First, we start with the given dimensions:
- Length = \(4 \frac{1}{5}\) meters
- Width = \(\frac{3}{10}\) meter
Step 1: Convert the mixed number to an improper fraction
The length \(4 \frac{1}{5}\) can be converted to an improper fraction: \[ 4 \frac{1}{5} = \frac{(4 \times 5) + 1}{5} = \frac{20 + 1}{5} = \frac{21}{5} \]
Step 2: Multiply the fractions
Now we can calculate the area by multiplying the length by the width: \[ \text{Area} = \text{Length} \times \text{Width} = \frac{21}{5} \times \frac{3}{10} \]

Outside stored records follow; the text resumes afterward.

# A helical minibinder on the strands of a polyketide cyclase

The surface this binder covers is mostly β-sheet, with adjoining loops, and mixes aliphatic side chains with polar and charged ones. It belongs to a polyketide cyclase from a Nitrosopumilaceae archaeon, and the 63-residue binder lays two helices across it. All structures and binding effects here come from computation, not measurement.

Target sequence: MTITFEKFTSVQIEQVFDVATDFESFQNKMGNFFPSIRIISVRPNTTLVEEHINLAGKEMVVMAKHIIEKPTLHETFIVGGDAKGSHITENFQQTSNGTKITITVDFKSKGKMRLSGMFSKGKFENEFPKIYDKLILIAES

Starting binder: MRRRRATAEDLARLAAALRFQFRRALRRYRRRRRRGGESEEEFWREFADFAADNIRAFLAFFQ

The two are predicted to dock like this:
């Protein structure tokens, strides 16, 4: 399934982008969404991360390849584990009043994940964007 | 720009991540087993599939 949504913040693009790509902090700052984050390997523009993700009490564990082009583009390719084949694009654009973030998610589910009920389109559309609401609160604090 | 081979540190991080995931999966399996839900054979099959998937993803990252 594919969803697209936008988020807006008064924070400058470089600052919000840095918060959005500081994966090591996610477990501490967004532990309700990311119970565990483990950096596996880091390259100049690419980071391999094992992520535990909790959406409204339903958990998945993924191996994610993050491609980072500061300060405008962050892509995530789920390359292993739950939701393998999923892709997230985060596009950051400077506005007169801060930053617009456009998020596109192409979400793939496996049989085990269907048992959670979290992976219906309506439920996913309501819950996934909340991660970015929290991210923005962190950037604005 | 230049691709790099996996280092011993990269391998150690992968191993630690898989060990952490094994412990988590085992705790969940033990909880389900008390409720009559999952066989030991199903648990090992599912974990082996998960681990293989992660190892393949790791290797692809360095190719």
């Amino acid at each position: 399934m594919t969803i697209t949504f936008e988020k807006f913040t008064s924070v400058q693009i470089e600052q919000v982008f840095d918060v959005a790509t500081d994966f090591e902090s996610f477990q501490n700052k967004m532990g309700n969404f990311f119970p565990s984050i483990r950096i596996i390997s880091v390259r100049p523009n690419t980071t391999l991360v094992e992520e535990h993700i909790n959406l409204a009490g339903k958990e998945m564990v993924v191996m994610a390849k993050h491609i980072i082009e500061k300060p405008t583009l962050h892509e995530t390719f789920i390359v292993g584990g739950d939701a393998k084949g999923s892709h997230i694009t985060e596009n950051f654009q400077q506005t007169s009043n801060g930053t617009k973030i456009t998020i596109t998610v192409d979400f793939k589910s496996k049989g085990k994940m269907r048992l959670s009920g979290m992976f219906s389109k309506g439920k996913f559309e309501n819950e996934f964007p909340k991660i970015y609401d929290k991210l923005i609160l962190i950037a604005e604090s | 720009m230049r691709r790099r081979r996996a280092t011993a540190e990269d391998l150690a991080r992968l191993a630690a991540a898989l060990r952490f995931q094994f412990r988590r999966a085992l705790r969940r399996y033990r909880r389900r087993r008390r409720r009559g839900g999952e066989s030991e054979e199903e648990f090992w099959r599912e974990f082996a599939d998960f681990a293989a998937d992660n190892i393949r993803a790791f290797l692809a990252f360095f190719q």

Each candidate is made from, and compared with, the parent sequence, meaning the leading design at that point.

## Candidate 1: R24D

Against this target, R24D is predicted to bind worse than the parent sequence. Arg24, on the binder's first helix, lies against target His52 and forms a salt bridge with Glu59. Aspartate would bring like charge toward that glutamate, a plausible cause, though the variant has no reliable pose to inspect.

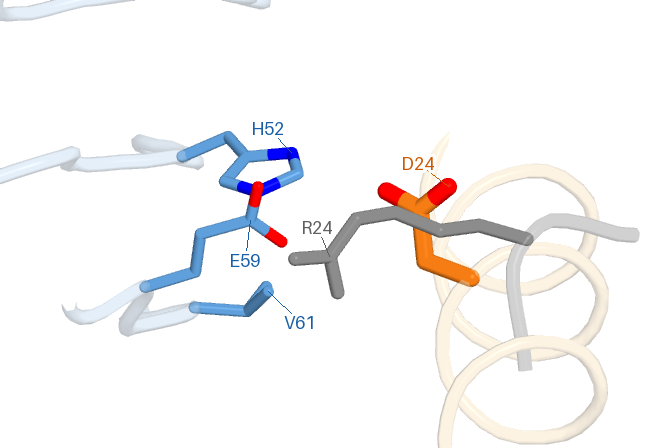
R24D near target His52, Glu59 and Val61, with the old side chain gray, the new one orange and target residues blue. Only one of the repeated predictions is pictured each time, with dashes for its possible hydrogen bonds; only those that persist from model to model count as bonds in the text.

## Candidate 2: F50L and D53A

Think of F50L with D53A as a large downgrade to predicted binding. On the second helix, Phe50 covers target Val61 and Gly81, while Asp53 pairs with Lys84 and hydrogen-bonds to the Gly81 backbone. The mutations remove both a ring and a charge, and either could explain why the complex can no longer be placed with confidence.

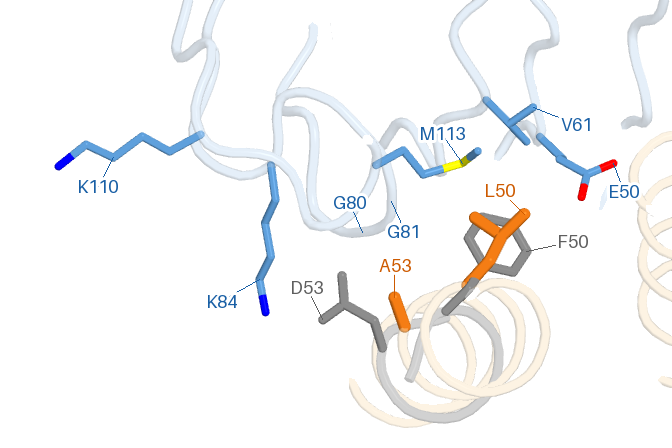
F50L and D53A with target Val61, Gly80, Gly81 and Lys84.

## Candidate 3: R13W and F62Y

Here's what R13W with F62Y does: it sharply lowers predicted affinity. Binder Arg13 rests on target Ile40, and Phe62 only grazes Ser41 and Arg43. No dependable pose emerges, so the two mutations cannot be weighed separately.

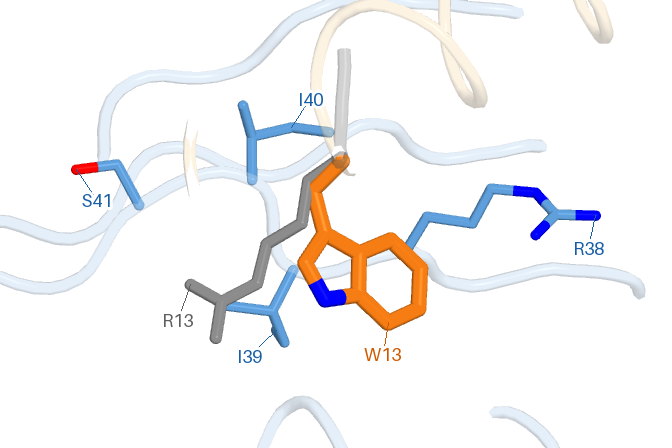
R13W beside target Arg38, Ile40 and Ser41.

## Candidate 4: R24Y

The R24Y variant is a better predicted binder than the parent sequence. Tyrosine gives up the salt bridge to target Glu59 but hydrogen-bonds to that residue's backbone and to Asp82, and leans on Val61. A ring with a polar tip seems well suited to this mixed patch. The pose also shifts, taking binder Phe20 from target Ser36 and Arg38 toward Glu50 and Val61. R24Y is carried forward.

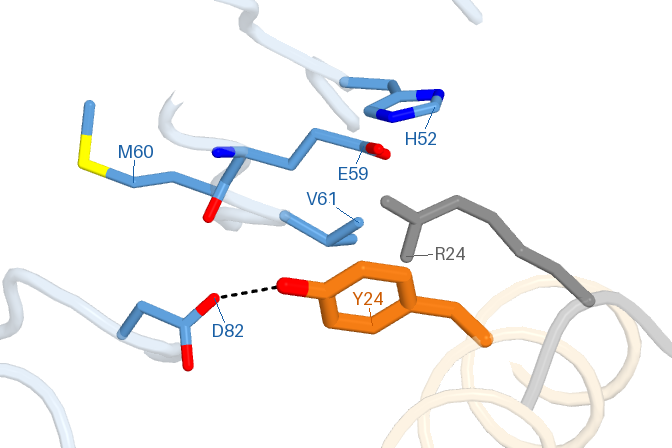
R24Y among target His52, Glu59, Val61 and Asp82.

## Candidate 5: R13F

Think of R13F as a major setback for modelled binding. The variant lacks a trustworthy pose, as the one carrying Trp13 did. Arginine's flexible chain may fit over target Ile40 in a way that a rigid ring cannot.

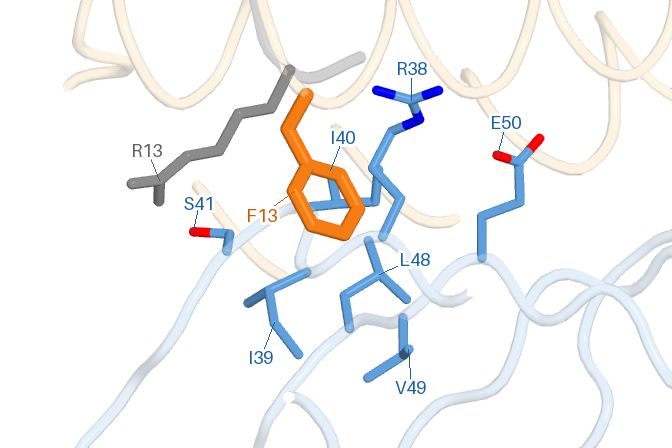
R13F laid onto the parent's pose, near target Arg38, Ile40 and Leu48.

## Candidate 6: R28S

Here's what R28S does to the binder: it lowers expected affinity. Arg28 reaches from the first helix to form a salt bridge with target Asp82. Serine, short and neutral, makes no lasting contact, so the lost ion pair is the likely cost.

Step 3: Multiply the fractions
To multiply the fractions, we multiply the numerators and the denominators: \[ \text{Area} = \frac{21 \times 3}{5 \times 10} = \frac{63}{50} \]
Step 4: Convert to a mixed number (if necessary)
Now, we convert \(\frac{63}{50}\) to a mixed number: \[ 63 \div 50 = 1 \quad \text{with a remainder of } 13 \] So, \(\frac{63}{50} = 1 \frac{13}{50}\).
Final Answer
The area of Nina’s garden is \( \frac{63}{50} \) square meters or \( 1 \frac{13}{50} \) square meters.